One-Time Moms Facing Secondary Infertility

After giving birth to her first child 11 years ago, Julia Indichova was trying desperately — and unsuccessfully — to have a second.

Doctors said she had no chance of conceiving another child, because of her age, 42, and a high hormone level.

Indichova was facing something known as "secondary infertility." The term refers to infertility in women who became pregnant at an earlier stage of their life but are now having difficulty conceiving. By some estimates, the problem accounts for one-third of all visits to fertility specialists. An estimated 3 million couples struggle with secondary infertility, almost double the number from 1995.

Indichova succeeded in finding her own path to becoming pregnant for a second time, which for her consisted of practicing both vegetarianism and yoga. She has written a book about her experience, Inconceivable: A Woman's Triumph over Despair and Statistics, and teaches classes to other mothers dealing with secondary infertility.

Late Start on Motherhood

Dr. Sami David, a fertility specialist from Mount Sinai Hospital in New York who has treated many women with secondary infertility, said the numbers are on the rise for a reason.

"It is often because women are waiting longer to start having children," David said. Most of his patients had their first child when they were about 35, then waited several years to have a second. But by ages 39 or 40, it becomes more difficult to conceive.

Often, doctors can pinpoint the problem by looking at the woman's medical history, along with the man's.

"Find out if anything has happened to either of their lives or their health in the interim," David said. "[Women] might have hormonal problems, or the quality of their eggs may have declined."

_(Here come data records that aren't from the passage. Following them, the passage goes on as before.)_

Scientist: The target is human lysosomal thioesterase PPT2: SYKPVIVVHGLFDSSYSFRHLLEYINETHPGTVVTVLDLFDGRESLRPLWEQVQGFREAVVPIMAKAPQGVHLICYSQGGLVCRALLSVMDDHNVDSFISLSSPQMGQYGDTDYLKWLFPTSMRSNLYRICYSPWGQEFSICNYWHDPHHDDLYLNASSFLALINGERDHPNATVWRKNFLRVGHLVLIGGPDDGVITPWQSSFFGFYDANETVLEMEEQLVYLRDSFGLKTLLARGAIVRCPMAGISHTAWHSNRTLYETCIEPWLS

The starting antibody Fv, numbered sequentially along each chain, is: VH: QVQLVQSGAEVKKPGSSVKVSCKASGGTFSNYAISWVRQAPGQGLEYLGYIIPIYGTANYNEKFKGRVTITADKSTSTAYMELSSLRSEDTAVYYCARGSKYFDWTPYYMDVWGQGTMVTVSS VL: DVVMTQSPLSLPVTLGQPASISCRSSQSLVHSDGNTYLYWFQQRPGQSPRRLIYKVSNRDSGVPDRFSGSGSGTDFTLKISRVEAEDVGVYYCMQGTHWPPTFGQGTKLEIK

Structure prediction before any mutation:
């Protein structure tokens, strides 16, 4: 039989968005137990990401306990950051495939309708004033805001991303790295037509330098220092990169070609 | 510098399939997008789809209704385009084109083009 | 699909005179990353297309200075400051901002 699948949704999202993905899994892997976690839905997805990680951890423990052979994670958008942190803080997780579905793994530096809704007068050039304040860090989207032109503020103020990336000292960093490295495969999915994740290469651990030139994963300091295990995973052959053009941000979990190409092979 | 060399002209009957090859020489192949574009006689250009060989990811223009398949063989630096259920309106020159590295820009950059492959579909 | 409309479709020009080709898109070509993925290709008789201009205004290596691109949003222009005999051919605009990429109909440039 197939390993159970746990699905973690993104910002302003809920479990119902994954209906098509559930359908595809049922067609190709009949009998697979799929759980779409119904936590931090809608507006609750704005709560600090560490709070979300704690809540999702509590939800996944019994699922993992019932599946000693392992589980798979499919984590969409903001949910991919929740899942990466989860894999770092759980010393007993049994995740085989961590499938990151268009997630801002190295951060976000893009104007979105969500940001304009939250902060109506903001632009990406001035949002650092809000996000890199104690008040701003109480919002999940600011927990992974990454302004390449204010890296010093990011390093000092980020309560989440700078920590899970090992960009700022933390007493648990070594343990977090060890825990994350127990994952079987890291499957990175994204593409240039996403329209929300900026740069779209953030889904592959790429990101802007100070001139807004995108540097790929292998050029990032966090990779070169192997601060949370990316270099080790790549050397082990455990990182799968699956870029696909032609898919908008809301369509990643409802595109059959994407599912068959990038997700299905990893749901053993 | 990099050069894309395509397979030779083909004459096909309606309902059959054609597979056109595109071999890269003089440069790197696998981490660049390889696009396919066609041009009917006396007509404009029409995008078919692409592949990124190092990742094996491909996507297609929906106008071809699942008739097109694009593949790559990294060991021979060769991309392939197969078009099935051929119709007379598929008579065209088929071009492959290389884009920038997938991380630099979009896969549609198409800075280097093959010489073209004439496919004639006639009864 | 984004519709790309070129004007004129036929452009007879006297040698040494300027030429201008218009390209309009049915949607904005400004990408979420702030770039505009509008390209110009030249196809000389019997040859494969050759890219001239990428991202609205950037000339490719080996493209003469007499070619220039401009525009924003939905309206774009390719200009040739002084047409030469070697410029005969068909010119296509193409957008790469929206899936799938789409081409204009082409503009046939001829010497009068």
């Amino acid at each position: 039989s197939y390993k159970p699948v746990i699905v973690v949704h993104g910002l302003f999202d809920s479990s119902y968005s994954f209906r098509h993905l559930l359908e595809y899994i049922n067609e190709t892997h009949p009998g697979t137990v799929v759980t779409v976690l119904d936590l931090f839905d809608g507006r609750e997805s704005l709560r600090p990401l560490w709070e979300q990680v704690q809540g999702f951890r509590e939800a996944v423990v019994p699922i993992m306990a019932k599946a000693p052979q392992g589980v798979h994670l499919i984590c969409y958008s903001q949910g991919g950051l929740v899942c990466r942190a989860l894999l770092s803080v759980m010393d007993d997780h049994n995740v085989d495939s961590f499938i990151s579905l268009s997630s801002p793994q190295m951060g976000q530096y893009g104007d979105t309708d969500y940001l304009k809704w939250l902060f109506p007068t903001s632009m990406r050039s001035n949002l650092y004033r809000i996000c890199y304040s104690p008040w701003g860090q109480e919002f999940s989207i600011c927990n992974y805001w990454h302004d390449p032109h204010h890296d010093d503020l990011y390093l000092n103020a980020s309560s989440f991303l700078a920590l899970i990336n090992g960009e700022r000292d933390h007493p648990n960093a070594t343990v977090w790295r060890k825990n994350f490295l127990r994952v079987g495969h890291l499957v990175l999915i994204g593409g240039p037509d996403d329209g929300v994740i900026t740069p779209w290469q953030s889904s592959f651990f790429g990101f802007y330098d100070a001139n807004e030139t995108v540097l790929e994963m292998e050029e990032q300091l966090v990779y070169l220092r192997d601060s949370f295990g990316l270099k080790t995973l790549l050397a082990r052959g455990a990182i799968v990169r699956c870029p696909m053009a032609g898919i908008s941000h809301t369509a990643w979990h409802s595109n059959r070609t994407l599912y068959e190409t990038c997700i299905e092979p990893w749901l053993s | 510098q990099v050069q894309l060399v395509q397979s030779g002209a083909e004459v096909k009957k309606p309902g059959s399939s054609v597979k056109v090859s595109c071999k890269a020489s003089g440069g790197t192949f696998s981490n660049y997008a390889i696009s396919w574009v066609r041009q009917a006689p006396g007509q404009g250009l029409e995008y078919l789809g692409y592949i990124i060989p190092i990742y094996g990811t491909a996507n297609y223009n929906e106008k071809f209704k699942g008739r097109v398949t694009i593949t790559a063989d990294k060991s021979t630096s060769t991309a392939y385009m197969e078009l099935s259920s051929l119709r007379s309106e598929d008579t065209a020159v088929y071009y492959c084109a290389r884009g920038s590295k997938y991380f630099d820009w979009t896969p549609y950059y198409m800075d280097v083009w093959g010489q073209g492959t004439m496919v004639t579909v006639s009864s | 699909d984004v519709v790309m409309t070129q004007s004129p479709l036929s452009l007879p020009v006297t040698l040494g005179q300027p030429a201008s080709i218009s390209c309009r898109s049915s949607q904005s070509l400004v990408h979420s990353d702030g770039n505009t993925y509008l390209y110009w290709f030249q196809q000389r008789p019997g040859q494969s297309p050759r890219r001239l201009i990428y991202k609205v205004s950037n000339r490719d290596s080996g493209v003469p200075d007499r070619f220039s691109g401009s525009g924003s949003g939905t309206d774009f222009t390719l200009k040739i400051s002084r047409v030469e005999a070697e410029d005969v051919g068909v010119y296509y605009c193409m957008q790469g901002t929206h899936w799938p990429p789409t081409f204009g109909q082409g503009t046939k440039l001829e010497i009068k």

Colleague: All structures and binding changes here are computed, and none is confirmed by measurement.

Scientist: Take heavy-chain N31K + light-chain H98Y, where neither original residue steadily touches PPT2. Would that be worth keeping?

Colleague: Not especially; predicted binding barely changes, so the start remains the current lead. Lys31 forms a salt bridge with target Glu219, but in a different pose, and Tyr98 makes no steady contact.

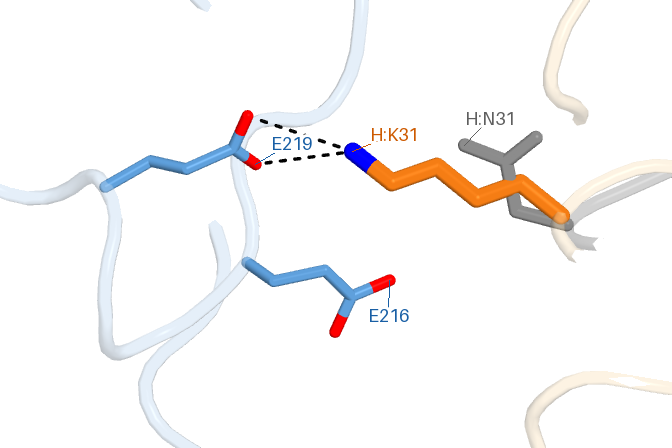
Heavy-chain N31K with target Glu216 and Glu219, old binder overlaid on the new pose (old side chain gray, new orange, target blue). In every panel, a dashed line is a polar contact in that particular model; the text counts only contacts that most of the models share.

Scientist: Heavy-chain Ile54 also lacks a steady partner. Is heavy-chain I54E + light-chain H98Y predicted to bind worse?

Doctors will typically ask whether a woman's menstrual cycle has changed, and measure her hormones with blood tests. Progesterone is the most important hormone involved in pregnancy, and a low progesterone level is the most common cause for secondary infertility. The low levels occur either because of a woman's age or from too much strenuous exercise, David said.

Process of Elimination

There is usually more than one factor to blame, so you have to go through the possibilities and eliminate them one by one, David said. The man could be causing the problem.

"If the man has a varicose vein, a vein around the testes, the sperm may be adequate on their first achievement of a pregnancy," David said. "Then subsequently, three or four years later that same vein is now creating semen that is not quite as good quality. So you have to turn towards the male in the partnership as well and see if he is still as good as he was, say, three years, four years, earlier."

The cause could also be the husband having a genetic disorder which results in chromosomal damage, or a thyroid problem that can make a man's testosterone level drop. It could also be environmental: Jacuzzi baths can affect a man's sperm.

"Then you look into other possibilities, infections," David said. "Even the minor infections may cause difficulty."